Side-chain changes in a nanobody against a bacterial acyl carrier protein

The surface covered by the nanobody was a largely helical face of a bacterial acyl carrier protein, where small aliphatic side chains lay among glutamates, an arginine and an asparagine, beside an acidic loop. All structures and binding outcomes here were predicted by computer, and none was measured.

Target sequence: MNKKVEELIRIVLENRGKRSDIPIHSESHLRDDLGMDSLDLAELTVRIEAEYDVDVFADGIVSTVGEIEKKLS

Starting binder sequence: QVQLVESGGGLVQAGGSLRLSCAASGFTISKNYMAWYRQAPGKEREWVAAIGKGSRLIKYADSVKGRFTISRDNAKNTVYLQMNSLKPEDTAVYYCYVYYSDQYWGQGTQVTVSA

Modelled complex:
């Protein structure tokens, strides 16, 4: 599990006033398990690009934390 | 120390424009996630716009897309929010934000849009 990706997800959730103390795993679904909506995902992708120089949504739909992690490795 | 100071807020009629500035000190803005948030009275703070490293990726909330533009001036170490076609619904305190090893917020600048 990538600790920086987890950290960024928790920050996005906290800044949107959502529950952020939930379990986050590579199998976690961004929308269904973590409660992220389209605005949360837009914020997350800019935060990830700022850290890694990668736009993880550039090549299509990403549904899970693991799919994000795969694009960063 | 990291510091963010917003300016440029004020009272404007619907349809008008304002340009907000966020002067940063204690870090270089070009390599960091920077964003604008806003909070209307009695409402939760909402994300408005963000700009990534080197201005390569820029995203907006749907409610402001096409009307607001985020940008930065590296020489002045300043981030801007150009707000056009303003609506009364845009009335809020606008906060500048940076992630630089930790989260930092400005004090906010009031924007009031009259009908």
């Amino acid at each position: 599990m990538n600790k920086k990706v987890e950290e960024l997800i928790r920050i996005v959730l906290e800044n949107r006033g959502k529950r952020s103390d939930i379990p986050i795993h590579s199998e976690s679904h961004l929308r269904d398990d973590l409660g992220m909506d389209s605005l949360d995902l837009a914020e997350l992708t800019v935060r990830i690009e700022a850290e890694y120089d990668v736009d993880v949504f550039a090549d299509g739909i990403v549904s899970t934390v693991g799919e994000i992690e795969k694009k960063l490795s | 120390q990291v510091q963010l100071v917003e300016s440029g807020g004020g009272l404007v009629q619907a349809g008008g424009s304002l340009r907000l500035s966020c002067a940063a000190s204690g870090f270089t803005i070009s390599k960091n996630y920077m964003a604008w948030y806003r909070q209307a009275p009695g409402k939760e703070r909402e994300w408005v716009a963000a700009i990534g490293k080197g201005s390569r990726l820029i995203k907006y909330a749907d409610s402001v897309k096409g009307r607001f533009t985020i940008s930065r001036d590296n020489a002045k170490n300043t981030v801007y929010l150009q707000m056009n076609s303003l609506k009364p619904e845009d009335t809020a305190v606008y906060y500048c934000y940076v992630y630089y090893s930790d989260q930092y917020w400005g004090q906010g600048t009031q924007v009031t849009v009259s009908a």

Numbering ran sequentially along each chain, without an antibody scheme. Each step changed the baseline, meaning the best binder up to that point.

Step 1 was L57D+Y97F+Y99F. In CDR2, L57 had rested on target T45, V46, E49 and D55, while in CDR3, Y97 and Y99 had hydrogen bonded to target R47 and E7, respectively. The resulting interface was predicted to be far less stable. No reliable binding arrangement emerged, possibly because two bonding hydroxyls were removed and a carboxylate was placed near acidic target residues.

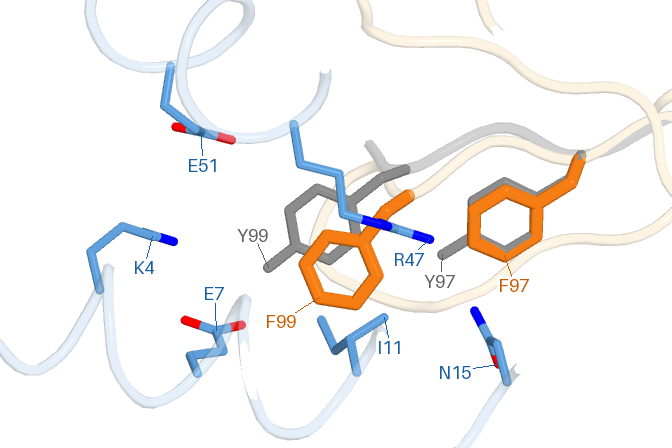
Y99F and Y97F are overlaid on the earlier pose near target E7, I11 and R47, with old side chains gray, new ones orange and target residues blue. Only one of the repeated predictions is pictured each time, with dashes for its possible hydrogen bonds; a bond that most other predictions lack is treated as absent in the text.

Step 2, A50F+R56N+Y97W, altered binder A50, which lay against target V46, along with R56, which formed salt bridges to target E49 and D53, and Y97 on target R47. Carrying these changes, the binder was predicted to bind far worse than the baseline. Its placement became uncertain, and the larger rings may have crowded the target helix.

- - -

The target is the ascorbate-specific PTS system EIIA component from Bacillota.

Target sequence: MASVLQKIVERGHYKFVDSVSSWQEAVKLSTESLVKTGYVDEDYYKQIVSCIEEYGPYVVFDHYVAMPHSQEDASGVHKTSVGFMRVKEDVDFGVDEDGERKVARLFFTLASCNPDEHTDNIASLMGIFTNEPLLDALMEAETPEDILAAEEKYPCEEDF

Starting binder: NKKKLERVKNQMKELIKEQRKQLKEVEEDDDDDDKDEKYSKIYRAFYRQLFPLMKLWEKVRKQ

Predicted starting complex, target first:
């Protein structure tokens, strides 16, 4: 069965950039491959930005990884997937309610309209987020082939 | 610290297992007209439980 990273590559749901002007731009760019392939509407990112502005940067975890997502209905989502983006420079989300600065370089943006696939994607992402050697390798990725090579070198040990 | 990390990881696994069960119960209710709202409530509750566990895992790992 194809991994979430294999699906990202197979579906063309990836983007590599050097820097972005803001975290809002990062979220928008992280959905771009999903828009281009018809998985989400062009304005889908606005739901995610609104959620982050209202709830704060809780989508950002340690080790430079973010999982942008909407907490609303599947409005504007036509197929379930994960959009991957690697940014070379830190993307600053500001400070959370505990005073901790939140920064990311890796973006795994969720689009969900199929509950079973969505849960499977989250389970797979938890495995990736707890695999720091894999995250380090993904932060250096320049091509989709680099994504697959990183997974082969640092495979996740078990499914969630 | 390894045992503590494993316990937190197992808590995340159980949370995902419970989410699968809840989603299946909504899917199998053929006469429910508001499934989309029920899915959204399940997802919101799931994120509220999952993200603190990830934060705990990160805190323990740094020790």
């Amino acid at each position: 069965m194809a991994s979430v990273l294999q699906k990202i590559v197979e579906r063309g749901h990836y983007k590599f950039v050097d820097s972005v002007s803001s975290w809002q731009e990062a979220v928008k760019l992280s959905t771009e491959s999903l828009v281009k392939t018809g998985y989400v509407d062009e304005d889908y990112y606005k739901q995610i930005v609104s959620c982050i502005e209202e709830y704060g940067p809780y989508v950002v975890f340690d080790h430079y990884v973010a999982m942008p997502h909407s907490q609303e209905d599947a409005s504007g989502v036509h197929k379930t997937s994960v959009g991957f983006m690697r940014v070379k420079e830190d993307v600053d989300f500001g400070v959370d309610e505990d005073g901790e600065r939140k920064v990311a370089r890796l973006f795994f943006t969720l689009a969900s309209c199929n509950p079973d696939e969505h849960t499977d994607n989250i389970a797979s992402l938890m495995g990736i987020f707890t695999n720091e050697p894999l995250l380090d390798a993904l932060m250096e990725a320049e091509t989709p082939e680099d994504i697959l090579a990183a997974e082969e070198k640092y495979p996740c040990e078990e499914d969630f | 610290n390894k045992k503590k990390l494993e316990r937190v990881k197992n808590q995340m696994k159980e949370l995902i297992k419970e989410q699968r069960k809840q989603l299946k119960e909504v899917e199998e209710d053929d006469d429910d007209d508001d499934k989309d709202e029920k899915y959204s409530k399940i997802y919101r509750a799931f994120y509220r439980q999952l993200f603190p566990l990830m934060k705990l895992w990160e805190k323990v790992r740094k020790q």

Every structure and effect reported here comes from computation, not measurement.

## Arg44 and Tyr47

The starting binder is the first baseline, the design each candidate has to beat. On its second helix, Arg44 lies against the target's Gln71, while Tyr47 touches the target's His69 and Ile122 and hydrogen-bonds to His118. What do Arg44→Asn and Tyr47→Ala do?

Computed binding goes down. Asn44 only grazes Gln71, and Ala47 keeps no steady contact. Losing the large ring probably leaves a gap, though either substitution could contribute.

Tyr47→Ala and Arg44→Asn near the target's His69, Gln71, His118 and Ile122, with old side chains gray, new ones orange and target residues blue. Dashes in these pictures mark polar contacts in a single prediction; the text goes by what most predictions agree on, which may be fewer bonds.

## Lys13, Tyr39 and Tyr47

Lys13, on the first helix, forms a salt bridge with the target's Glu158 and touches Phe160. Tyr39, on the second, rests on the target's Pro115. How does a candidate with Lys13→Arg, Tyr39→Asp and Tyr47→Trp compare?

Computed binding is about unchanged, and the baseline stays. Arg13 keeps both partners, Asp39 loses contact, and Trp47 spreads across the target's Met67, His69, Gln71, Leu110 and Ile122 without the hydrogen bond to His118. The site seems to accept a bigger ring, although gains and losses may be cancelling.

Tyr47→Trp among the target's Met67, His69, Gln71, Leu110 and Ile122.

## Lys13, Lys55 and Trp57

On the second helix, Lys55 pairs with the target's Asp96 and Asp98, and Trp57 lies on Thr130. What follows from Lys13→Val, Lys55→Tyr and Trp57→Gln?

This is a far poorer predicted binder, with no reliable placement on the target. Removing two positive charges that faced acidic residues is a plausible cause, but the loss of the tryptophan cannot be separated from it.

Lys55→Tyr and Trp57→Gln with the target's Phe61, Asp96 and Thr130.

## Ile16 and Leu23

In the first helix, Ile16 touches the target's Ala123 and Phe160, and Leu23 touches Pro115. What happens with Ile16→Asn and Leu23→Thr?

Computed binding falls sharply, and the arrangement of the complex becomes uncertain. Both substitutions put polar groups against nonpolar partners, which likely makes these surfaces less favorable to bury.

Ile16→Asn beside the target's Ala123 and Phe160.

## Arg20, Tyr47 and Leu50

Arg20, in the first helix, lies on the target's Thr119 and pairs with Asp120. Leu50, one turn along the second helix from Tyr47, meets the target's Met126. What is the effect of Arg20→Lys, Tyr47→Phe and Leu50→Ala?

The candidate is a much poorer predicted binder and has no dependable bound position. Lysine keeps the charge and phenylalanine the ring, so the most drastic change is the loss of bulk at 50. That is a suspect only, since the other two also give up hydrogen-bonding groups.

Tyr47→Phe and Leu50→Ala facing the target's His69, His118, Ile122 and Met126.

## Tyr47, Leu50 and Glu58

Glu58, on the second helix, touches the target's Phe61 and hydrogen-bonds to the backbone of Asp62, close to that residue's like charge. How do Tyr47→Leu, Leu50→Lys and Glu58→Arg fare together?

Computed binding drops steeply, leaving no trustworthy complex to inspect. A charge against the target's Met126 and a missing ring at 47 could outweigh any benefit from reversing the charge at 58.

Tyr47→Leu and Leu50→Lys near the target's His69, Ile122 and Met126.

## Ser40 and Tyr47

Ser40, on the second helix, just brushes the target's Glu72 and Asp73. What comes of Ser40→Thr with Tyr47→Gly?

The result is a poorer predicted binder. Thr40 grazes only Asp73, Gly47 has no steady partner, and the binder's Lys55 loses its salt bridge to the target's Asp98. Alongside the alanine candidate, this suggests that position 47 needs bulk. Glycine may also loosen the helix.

- - -

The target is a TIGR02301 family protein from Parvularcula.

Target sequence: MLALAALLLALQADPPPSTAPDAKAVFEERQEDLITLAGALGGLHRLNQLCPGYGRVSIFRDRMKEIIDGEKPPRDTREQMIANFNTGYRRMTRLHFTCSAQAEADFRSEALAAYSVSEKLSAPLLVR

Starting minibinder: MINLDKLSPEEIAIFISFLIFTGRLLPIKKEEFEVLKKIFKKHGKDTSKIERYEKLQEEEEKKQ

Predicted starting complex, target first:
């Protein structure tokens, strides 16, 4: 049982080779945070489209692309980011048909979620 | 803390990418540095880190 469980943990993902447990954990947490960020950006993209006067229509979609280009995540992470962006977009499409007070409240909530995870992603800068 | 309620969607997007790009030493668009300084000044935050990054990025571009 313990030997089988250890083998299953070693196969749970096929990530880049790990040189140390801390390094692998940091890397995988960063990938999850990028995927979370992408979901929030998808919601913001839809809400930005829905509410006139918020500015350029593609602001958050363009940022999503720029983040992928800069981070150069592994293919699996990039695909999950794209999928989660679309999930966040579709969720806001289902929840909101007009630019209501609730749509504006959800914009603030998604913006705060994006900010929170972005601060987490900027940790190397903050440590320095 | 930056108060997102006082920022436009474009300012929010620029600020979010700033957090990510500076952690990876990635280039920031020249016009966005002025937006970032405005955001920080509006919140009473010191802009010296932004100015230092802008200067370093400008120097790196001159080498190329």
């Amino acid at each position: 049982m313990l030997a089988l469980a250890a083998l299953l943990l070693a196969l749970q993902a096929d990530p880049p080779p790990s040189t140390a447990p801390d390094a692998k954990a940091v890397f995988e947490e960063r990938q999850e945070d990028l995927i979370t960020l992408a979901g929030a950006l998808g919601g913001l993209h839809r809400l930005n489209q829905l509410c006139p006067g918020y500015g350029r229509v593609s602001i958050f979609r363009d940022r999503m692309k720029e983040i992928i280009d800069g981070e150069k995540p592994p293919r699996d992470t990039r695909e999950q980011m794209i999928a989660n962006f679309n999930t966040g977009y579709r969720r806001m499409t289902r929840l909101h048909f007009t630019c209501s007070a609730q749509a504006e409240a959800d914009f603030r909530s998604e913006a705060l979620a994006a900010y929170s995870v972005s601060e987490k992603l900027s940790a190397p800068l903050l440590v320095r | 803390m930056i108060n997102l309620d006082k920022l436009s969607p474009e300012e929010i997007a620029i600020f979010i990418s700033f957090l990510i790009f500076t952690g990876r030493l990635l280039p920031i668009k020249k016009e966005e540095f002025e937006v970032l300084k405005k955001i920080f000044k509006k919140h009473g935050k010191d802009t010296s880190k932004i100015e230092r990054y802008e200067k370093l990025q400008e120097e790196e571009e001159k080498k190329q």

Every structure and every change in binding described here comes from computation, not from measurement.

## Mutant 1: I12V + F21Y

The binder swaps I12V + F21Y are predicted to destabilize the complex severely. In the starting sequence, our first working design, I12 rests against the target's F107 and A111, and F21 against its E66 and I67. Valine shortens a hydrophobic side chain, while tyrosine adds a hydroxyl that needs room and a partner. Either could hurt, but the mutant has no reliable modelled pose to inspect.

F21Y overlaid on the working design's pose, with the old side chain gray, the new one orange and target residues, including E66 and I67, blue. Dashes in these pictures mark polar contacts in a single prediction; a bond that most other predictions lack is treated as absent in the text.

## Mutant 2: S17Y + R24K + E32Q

- - -

[Goal of the exercise] In the data above, start at the line that has "## Lys13, Lys55 and Trp57", stop after the line that has "## Arg20, Tyr47 and Leu50", and print every line in between exactly as it stands.

[Exercise output]
## Lys13, Lys55 and Trp57

On the second helix, Lys55 pairs with the target's Asp96 and Asp98, and Trp57 lies on Thr130. What follows from Lys13→Val, Lys55→Tyr and Trp57→Gln?

This is a far poorer predicted binder, with no reliable placement on the target. Removing two positive charges that faced acidic residues is a plausible cause, but the loss of the tryptophan cannot be separated from it.

Lys55→Tyr and Trp57→Gln with the target's Phe61, Asp96 and Thr130.

## Ile16 and Leu23

In the first helix, Ile16 touches the target's Ala123 and Phe160, and Leu23 touches Pro115. What happens with Ile16→Asn and Leu23→Thr?

Computed binding falls sharply, and the arrangement of the complex becomes uncertain. Both substitutions put polar groups against nonpolar partners, which likely makes these surfaces less favorable to bury.

Ile16→Asn beside the target's Ala123 and Phe160.

## Arg20, Tyr47 and Leu50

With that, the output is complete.